» What needs to be done: Given these entries, repeat exactly the lines starting with the one that has "3. Glu6, in" and going on through the one that has "Aspartate in place of Glu6, with", both included, but none of the pictures.

*** Information provided ***

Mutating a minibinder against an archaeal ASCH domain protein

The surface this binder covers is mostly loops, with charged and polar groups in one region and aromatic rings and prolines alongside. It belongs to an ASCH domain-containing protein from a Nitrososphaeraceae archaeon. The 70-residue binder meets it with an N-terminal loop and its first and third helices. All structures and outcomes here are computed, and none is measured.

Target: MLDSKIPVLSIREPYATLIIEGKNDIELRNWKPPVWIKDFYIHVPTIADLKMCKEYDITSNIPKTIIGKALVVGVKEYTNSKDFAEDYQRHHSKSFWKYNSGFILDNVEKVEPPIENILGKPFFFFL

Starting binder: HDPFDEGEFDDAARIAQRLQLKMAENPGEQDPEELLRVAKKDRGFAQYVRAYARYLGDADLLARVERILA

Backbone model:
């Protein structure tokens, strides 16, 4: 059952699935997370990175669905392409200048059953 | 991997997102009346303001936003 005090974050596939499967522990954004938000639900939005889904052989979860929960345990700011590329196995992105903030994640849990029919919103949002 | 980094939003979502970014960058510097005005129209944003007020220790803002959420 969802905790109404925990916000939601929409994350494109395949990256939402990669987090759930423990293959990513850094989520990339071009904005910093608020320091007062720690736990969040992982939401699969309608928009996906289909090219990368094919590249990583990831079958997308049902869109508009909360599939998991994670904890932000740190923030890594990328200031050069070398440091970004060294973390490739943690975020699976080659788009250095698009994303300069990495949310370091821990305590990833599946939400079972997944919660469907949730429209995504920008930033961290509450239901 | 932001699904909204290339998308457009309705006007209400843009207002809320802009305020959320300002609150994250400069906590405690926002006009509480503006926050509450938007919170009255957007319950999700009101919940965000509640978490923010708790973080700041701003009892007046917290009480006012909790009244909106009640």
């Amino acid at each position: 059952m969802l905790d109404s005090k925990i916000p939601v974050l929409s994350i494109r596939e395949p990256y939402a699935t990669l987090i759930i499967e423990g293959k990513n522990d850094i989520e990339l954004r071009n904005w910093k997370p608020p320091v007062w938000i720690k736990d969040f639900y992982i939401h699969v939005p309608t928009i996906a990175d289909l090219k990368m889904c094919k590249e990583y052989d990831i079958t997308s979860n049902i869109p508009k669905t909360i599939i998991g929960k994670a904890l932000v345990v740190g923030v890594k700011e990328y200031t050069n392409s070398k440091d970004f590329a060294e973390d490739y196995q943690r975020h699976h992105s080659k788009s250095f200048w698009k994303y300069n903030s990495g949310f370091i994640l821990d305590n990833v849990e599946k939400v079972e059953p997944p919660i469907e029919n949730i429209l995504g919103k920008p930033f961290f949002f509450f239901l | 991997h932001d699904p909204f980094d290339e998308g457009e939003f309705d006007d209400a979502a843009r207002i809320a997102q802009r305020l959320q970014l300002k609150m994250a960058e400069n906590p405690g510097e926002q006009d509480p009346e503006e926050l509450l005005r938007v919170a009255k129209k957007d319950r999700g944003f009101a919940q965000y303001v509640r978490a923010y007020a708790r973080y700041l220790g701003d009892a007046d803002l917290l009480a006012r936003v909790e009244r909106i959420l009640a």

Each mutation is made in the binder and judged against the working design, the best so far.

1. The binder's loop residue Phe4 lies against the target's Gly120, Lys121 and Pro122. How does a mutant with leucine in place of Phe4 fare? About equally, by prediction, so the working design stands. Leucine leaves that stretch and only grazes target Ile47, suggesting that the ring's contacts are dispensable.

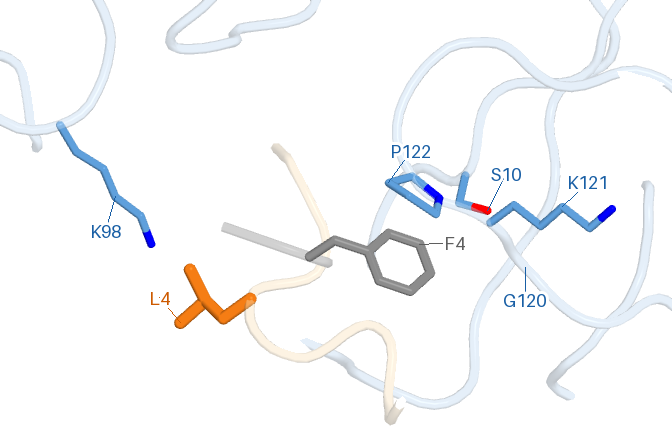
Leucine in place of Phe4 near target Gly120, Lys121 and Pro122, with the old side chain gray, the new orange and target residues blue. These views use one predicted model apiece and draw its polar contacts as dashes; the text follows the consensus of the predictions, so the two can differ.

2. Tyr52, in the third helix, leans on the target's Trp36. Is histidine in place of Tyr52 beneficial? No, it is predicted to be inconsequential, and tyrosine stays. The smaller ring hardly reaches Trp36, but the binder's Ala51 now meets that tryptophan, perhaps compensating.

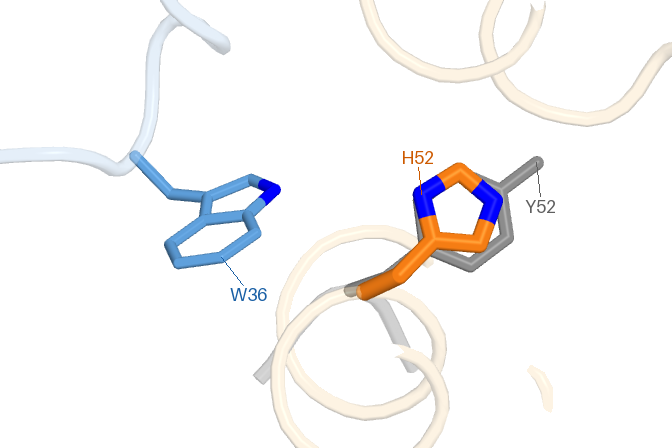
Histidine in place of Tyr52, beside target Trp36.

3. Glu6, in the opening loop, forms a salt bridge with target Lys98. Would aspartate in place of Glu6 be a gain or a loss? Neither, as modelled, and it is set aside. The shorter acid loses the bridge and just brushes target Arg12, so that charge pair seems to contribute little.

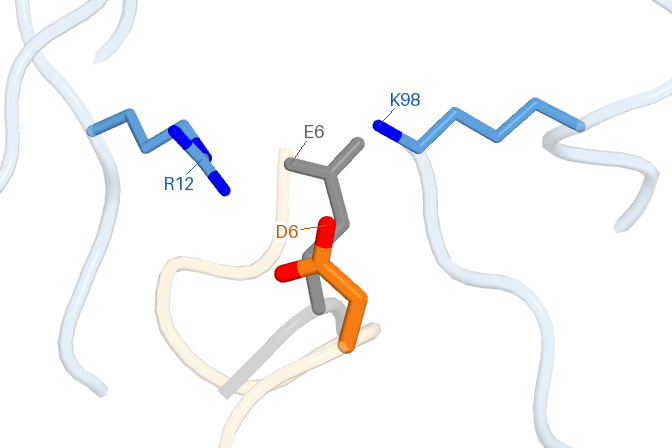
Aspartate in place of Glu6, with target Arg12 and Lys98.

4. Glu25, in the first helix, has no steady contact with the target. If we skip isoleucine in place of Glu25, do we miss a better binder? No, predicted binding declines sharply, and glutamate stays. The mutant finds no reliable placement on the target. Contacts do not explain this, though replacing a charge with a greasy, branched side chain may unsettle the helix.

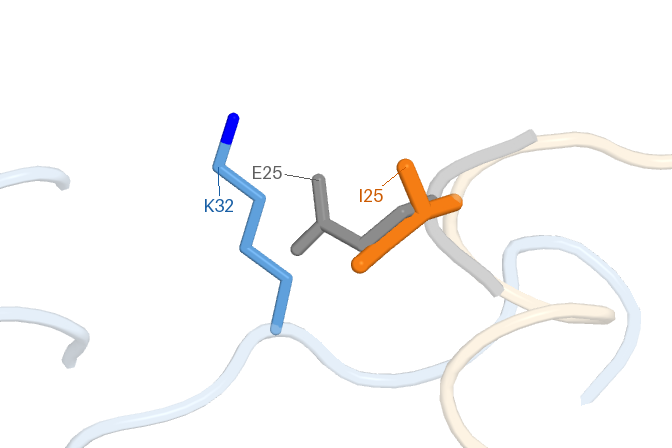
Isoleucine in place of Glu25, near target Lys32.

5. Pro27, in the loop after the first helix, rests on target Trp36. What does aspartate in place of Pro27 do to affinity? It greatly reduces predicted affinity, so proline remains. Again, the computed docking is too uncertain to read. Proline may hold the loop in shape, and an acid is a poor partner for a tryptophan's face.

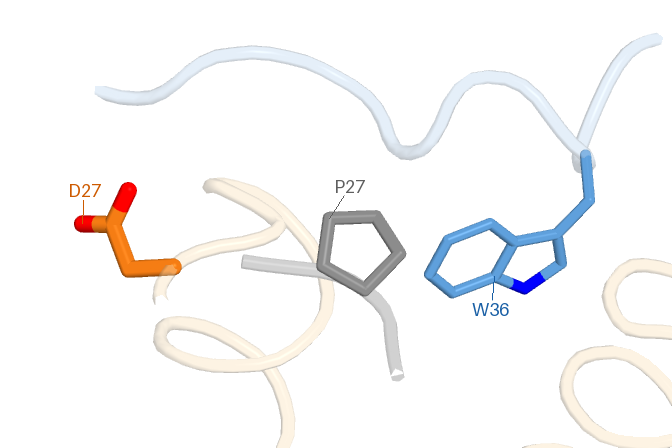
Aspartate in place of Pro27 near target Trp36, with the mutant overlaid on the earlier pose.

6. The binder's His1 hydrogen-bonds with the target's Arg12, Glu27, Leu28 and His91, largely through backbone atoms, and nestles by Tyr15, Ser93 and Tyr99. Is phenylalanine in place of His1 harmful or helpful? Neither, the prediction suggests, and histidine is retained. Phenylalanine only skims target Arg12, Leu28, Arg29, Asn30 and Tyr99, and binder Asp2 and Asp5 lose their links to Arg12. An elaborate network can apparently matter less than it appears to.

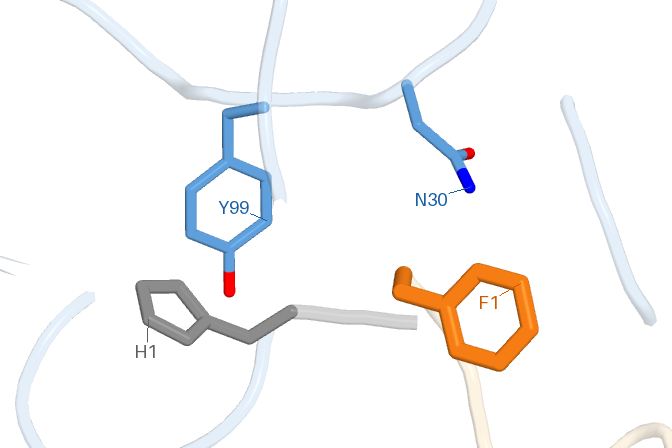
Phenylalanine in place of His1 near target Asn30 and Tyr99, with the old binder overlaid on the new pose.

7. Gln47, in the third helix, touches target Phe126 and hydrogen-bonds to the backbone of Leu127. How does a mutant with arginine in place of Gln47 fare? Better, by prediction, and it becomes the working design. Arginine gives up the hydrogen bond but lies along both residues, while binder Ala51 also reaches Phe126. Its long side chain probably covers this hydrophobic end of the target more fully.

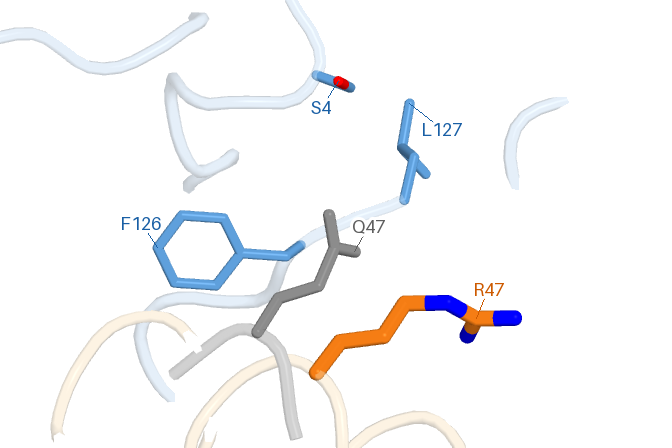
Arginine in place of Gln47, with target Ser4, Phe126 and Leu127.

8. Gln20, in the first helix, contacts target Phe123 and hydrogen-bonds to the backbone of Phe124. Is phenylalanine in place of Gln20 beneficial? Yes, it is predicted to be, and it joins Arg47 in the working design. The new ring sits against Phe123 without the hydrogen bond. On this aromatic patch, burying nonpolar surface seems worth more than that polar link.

*** End of Information provided ***

» Problem solution:
3. Glu6, in the opening loop, forms a salt bridge with target Lys98. Would aspartate in place of Glu6 be a gain or a loss? Neither, as modelled, and it is set aside. The shorter acid loses the bridge and just brushes target Arg12, so that charge pair seems to contribute little.

Aspartate in place of Glu6, with target Arg12 and Lys98.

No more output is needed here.